## Data for the task
..........
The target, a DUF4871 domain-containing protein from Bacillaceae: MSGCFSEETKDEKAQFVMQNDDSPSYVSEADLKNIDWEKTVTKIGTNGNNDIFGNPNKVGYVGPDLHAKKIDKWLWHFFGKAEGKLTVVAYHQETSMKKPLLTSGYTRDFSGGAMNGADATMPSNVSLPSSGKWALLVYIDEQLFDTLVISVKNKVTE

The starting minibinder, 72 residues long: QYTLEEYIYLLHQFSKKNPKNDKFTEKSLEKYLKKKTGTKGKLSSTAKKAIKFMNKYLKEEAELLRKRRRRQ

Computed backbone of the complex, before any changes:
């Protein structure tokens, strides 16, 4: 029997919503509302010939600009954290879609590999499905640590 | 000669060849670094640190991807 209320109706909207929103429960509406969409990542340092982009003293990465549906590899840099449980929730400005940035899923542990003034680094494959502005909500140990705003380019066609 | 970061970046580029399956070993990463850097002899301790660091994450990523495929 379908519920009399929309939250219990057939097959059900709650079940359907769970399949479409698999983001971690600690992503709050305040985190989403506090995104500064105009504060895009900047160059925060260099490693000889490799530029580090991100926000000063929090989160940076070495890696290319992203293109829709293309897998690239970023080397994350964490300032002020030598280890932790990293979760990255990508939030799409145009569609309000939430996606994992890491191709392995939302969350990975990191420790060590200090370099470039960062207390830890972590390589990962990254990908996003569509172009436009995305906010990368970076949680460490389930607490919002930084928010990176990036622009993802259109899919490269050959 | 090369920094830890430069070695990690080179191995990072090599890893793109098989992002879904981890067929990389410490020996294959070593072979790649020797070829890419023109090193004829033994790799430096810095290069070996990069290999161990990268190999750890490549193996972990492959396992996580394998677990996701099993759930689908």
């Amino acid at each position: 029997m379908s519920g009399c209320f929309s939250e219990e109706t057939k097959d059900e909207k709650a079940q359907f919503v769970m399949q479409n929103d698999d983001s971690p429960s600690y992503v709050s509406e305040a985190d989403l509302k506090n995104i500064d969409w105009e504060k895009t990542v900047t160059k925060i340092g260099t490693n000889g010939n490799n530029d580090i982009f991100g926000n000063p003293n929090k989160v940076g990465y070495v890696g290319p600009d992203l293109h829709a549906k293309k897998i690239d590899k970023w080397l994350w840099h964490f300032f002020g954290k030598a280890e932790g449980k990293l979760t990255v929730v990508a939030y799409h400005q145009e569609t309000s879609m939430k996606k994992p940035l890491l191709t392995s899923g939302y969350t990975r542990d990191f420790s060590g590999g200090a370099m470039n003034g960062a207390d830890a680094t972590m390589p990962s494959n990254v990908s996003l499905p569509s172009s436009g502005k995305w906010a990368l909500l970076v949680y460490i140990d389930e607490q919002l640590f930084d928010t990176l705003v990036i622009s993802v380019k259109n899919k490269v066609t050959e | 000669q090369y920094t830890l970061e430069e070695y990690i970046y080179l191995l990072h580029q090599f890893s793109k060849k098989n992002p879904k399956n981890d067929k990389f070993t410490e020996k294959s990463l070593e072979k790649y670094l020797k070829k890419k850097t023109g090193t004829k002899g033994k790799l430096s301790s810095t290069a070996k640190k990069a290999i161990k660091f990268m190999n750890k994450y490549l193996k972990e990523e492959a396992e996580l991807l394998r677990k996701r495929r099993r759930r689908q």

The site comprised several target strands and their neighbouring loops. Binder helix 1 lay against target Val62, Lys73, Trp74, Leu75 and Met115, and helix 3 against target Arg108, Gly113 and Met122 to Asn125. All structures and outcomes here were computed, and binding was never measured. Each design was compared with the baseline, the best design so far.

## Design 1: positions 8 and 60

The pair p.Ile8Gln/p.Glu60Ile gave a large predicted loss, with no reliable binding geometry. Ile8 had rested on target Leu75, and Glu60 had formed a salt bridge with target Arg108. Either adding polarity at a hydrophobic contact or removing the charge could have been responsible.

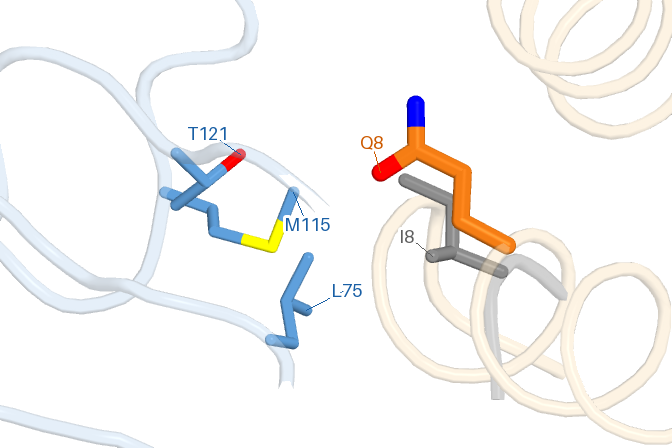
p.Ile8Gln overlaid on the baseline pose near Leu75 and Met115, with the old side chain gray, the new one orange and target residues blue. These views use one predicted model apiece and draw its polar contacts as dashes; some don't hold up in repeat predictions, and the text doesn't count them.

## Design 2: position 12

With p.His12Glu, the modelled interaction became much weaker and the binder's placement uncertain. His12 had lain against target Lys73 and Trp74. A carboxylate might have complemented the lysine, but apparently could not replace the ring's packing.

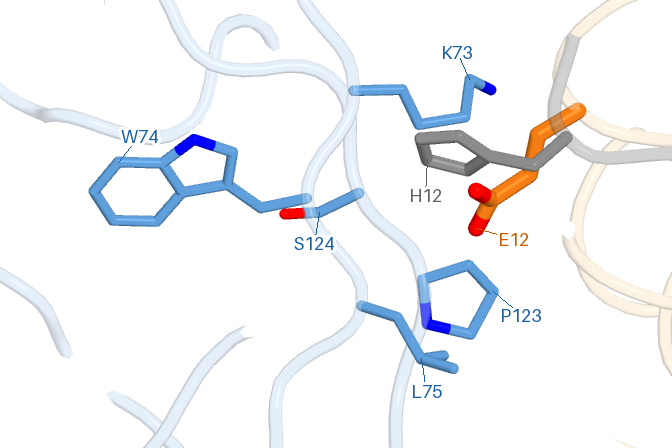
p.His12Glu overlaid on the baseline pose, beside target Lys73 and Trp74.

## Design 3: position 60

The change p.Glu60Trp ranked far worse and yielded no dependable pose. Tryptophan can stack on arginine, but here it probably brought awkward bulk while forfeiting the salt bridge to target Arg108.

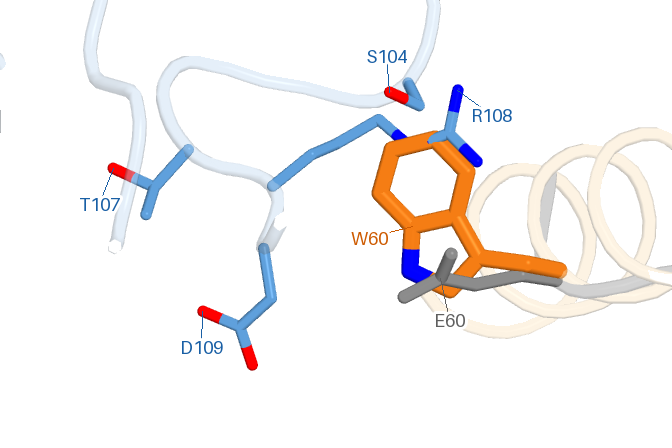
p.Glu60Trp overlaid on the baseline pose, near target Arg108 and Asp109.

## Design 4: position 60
..........
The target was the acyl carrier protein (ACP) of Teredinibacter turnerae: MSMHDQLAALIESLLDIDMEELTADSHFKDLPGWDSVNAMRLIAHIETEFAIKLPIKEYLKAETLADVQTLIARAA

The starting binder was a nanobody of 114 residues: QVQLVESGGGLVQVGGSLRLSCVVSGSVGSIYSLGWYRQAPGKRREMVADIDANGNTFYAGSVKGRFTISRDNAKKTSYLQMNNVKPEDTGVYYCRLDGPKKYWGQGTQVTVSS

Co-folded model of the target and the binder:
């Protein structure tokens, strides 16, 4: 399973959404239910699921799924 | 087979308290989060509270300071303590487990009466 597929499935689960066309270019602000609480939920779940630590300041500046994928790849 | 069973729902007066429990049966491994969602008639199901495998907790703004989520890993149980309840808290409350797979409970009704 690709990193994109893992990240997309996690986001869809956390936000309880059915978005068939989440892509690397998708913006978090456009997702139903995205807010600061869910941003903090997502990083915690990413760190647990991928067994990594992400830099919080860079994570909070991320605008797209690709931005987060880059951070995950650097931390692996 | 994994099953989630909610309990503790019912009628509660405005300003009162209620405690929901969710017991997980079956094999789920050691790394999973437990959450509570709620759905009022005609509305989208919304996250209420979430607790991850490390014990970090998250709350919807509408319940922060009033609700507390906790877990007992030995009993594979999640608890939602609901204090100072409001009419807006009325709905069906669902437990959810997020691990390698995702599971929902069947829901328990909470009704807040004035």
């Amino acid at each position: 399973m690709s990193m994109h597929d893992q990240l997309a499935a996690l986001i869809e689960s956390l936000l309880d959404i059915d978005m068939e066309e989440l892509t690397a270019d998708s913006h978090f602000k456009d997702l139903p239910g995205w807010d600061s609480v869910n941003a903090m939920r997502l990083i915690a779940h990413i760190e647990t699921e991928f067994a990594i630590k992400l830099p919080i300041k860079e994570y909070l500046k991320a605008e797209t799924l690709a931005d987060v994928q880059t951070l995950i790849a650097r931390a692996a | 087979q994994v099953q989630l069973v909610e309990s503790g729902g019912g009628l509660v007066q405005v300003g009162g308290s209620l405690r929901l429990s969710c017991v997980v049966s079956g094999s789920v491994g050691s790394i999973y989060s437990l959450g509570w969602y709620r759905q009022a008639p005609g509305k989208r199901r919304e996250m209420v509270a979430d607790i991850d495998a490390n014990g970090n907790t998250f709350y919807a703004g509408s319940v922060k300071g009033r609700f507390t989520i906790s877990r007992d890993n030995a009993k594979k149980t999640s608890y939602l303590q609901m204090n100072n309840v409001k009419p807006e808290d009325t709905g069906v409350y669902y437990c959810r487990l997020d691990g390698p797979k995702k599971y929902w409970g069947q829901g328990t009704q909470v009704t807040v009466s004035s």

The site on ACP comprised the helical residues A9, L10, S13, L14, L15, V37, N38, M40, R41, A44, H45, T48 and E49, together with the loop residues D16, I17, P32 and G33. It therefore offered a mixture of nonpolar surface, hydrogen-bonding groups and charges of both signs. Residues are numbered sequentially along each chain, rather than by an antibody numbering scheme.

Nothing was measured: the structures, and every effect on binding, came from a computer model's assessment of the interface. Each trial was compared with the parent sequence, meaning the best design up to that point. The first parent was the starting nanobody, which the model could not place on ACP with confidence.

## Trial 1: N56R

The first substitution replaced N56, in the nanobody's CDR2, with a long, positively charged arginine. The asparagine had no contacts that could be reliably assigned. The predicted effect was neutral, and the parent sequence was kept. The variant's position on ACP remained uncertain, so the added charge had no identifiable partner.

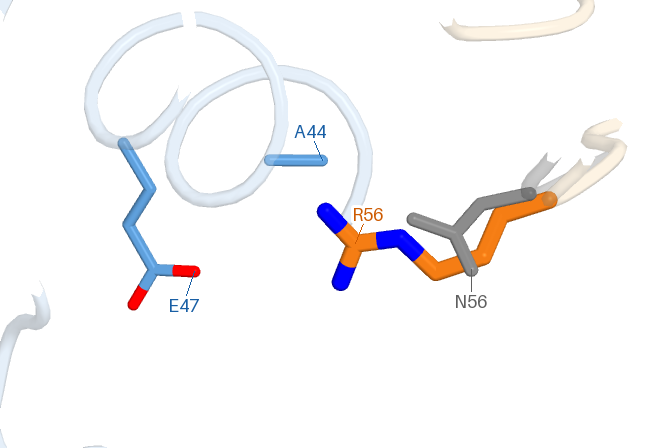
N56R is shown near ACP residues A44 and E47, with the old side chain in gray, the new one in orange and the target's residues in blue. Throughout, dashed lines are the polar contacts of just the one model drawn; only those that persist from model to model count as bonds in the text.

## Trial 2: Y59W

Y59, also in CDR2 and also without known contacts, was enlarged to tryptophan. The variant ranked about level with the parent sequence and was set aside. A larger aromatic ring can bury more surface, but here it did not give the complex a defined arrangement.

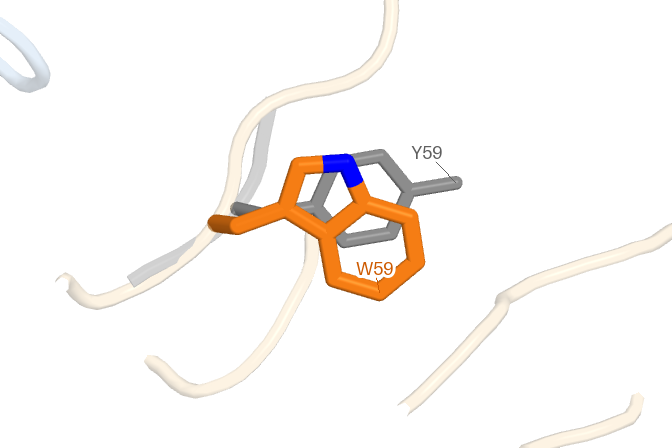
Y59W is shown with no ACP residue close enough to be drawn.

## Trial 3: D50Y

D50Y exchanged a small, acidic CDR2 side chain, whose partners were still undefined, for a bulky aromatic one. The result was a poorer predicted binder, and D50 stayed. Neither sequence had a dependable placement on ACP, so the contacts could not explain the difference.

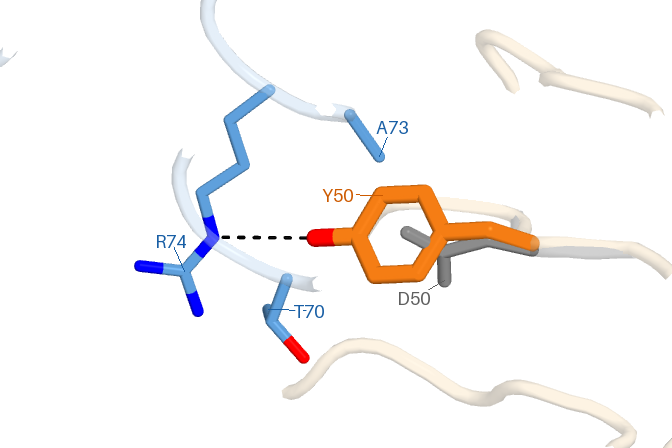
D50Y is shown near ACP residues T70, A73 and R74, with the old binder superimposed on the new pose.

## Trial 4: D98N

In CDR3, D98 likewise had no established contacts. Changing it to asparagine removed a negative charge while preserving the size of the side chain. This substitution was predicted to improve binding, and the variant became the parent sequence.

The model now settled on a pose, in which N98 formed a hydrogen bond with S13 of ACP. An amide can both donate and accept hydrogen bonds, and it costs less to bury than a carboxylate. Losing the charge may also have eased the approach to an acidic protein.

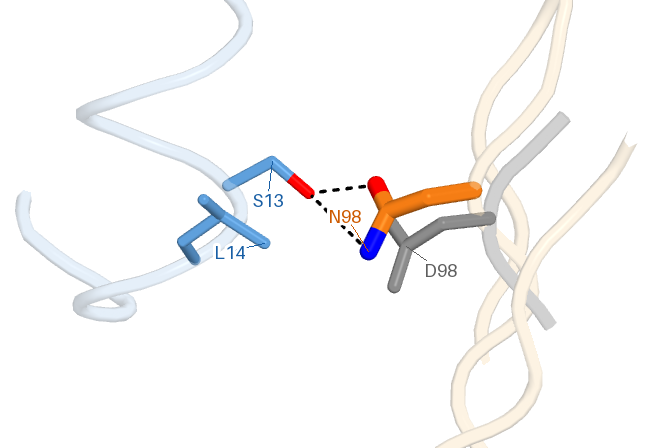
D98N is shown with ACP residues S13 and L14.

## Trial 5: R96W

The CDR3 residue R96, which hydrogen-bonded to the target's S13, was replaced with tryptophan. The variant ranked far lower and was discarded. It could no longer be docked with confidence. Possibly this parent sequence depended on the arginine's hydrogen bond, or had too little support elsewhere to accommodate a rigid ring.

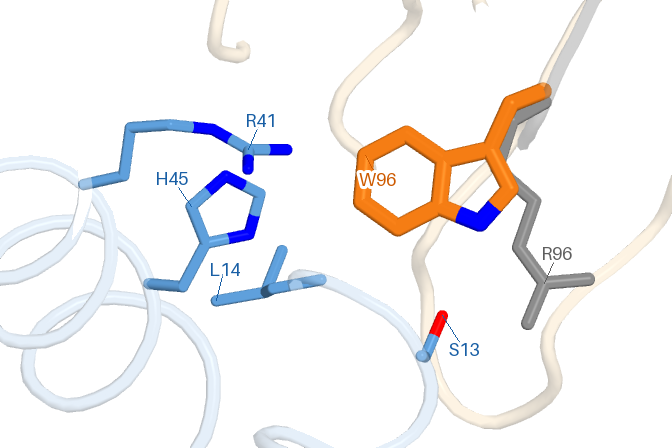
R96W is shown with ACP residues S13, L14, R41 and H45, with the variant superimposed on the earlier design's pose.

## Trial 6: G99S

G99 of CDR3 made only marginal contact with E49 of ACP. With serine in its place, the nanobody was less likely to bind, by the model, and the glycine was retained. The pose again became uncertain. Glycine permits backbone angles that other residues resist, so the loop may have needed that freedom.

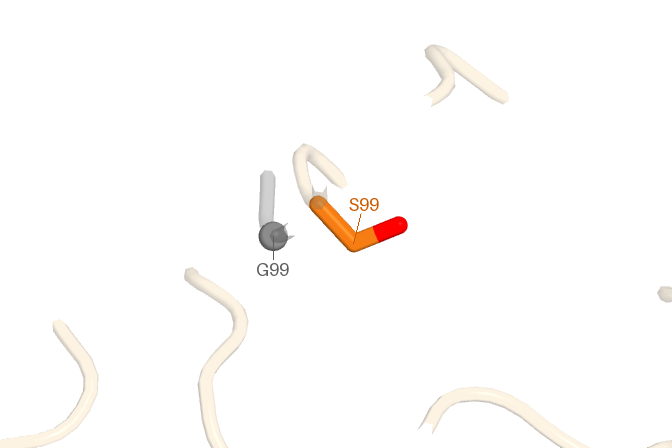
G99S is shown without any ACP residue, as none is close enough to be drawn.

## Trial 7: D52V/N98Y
..........
## About this task
Go to the line with "The target, a" in the entries above and repeat every line from there through the line with "Computed backbone of", exactly and with no other text.

## Answer to this task
The target, a DUF4871 domain-containing protein from Bacillaceae: MSGCFSEETKDEKAQFVMQNDDSPSYVSEADLKNIDWEKTVTKIGTNGNNDIFGNPNKVGYVGPDLHAKKIDKWLWHFFGKAEGKLTVVAYHQETSMKKPLLTSGYTRDFSGGAMNGADATMPSNVSLPSSGKWALLVYIDEQLFDTLVISVKNKVTE

The starting minibinder, 72 residues long: QYTLEEYIYLLHQFSKKNPKNDKFTEKSLEKYLKKKTGTKGKLSSTAKKAIKFMNKYLKEEAELLRKRRRRQ

Computed backbone of the complex, before any changes:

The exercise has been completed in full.